■ What you will do: Below is a listing from which only part is wanted; return exactly the lines from the one with "Starting binder, 67" up to and including the one with "Glu50→Leu near target".
************
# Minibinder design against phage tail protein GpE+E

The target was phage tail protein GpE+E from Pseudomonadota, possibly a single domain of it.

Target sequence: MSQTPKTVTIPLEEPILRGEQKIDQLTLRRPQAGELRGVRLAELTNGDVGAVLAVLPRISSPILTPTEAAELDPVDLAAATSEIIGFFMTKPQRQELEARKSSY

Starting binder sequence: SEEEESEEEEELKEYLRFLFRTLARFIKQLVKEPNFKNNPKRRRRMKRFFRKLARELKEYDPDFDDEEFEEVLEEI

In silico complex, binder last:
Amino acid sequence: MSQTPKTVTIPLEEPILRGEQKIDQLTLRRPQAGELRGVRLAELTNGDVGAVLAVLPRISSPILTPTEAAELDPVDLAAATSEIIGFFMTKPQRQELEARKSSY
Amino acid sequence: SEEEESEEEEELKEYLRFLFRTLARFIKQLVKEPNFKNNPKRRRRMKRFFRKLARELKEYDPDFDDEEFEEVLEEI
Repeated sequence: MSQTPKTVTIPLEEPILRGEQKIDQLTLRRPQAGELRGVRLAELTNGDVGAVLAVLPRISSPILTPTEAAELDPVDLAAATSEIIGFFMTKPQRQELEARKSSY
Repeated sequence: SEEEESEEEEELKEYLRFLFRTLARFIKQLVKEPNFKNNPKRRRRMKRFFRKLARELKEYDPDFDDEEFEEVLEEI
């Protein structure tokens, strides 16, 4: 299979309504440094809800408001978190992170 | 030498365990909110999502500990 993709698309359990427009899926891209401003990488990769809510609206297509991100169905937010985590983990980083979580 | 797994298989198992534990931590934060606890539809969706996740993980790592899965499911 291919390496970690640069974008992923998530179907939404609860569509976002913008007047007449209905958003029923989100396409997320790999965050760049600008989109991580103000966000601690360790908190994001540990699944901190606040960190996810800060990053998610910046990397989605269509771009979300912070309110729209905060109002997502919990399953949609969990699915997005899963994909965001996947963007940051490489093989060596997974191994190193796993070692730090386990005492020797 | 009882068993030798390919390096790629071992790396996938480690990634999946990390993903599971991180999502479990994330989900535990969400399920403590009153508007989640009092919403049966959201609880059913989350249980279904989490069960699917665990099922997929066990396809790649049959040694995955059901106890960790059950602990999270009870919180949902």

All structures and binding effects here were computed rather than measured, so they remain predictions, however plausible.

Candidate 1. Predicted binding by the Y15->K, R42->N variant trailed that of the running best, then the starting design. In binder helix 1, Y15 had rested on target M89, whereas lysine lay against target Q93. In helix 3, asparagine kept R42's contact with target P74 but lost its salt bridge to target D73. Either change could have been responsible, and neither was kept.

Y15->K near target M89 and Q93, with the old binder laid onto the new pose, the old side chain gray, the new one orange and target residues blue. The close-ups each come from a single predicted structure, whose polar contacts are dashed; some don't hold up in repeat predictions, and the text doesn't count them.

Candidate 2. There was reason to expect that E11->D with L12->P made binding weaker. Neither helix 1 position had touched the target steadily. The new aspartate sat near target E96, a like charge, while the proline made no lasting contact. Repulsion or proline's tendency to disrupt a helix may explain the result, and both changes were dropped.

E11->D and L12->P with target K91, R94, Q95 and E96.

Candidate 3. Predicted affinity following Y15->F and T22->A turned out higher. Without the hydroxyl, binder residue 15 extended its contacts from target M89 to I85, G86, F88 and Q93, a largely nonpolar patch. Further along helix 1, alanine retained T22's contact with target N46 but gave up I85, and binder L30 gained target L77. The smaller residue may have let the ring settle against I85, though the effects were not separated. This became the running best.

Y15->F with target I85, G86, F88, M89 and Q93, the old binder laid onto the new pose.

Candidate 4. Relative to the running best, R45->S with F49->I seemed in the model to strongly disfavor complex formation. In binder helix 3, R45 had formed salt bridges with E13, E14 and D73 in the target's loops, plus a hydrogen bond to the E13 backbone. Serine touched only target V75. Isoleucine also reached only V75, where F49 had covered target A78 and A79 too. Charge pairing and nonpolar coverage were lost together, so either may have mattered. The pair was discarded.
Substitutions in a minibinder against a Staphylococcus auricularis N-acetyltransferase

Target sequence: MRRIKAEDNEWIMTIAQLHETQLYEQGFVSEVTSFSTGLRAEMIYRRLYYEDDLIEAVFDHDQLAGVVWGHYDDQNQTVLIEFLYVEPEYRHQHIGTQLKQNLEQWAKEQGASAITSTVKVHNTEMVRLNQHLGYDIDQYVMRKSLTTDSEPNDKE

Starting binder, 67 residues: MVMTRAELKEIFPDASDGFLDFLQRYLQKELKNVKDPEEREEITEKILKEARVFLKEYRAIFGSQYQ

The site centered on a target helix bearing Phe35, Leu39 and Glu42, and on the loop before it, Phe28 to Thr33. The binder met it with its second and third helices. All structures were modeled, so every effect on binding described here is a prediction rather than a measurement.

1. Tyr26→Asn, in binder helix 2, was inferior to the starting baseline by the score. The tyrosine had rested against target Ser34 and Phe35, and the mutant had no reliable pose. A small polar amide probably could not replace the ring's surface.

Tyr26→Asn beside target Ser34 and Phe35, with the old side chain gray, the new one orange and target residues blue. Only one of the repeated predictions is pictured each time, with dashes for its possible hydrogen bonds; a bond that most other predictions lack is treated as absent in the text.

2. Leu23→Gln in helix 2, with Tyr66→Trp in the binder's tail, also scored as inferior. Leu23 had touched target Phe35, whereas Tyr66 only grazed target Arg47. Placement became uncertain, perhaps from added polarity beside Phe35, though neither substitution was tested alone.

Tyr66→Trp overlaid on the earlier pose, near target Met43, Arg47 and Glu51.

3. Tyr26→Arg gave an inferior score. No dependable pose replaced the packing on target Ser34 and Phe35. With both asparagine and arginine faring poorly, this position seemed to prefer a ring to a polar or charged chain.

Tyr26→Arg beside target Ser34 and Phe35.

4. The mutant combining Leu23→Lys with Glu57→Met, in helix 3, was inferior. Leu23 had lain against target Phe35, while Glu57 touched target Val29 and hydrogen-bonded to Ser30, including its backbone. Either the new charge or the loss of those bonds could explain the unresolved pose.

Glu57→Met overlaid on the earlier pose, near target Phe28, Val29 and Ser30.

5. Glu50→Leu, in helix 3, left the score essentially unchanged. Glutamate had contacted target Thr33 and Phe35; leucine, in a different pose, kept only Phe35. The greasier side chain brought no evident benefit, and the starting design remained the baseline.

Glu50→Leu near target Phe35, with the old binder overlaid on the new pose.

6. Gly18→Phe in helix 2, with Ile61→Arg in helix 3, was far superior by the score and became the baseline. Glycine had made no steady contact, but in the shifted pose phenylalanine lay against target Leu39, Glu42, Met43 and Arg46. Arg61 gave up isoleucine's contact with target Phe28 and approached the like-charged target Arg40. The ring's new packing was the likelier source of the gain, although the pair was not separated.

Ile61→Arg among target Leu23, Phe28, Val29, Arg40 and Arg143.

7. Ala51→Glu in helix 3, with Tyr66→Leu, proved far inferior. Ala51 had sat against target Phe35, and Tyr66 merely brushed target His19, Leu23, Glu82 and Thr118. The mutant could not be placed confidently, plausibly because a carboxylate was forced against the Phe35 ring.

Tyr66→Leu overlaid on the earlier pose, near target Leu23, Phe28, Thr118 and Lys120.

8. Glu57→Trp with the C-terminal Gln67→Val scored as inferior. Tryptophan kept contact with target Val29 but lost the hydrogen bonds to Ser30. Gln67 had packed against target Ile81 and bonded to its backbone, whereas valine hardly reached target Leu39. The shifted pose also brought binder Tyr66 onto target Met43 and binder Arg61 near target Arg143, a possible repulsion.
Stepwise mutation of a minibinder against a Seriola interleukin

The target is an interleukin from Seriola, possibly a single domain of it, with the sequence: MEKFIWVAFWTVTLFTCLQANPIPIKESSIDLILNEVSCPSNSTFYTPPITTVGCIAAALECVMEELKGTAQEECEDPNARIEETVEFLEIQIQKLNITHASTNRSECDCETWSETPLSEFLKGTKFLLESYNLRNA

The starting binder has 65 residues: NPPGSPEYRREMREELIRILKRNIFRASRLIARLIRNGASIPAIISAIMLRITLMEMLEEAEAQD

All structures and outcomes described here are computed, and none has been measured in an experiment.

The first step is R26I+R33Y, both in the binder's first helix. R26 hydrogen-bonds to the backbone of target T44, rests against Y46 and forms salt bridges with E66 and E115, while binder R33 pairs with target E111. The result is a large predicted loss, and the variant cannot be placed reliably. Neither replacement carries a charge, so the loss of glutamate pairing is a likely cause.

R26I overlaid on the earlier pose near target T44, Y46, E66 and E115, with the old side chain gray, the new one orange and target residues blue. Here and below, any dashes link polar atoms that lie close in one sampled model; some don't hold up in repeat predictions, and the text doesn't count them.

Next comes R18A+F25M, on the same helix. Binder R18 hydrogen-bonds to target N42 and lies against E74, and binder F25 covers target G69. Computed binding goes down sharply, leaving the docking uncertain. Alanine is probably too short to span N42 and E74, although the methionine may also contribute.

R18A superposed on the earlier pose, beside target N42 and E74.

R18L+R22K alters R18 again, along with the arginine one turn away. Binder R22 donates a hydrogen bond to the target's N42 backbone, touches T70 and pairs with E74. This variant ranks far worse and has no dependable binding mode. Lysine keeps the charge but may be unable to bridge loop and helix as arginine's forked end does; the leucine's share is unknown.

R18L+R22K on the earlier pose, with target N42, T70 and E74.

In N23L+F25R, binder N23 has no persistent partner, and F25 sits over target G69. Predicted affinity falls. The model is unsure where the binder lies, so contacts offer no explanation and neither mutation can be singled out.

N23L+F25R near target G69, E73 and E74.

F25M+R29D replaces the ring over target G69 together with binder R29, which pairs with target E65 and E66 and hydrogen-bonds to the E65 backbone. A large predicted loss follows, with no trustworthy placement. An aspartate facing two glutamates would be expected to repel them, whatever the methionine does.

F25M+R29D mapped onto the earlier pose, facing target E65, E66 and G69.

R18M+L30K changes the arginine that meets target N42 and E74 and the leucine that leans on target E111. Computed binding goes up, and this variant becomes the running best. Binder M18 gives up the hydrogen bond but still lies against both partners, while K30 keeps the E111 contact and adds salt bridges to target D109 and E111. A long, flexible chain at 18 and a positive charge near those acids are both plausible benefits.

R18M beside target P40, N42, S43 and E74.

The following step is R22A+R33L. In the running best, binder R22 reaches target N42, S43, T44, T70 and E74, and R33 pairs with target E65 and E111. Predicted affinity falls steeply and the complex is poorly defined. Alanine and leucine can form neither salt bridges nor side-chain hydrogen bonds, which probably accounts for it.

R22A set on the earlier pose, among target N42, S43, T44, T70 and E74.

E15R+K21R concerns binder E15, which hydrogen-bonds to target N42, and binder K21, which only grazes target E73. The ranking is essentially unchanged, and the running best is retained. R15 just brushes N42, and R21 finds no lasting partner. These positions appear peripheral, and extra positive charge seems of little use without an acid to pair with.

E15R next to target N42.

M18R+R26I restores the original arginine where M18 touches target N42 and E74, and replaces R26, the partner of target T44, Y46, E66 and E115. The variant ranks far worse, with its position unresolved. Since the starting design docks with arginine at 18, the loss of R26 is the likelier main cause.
************
■ Answer area:
Starting binder, 67 residues: MVMTRAELKEIFPDASDGFLDFLQRYLQKELKNVKDPEEREEITEKILKEARVFLKEYRAIFGSQYQ

The site centered on a target helix bearing Phe35, Leu39 and Glu42, and on the loop before it, Phe28 to Thr33. The binder met it with its second and third helices. All structures were modeled, so every effect on binding described here is a prediction rather than a measurement.

1. Tyr26→Asn, in binder helix 2, was inferior to the starting baseline by the score. The tyrosine had rested against target Ser34 and Phe35, and the mutant had no reliable pose. A small polar amide probably could not replace the ring's surface.

Tyr26→Asn beside target Ser34 and Phe35, with the old side chain gray, the new one orange and target residues blue. Only one of the repeated predictions is pictured each time, with dashes for its possible hydrogen bonds; a bond that most other predictions lack is treated as absent in the text.

2. Leu23→Gln in helix 2, with Tyr66→Trp in the binder's tail, also scored as inferior. Leu23 had touched target Phe35, whereas Tyr66 only grazed target Arg47. Placement became uncertain, perhaps from added polarity beside Phe35, though neither substitution was tested alone.

Tyr66→Trp overlaid on the earlier pose, near target Met43, Arg47 and Glu51.

3. Tyr26→Arg gave an inferior score. No dependable pose replaced the packing on target Ser34 and Phe35. With both asparagine and arginine faring poorly, this position seemed to prefer a ring to a polar or charged chain.

Tyr26→Arg beside target Ser34 and Phe35.

4. The mutant combining Leu23→Lys with Glu57→Met, in helix 3, was inferior. Leu23 had lain against target Phe35, while Glu57 touched target Val29 and hydrogen-bonded to Ser30, including its backbone. Either the new charge or the loss of those bonds could explain the unresolved pose.

Glu57→Met overlaid on the earlier pose, near target Phe28, Val29 and Ser30.

5. Glu50→Leu, in helix 3, left the score essentially unchanged. Glutamate had contacted target Thr33 and Phe35; leucine, in a different pose, kept only Phe35. The greasier side chain brought no evident benefit, and the starting design remained the baseline.

Glu50→Leu near target Phe35, with the old binder overlaid on the new pose.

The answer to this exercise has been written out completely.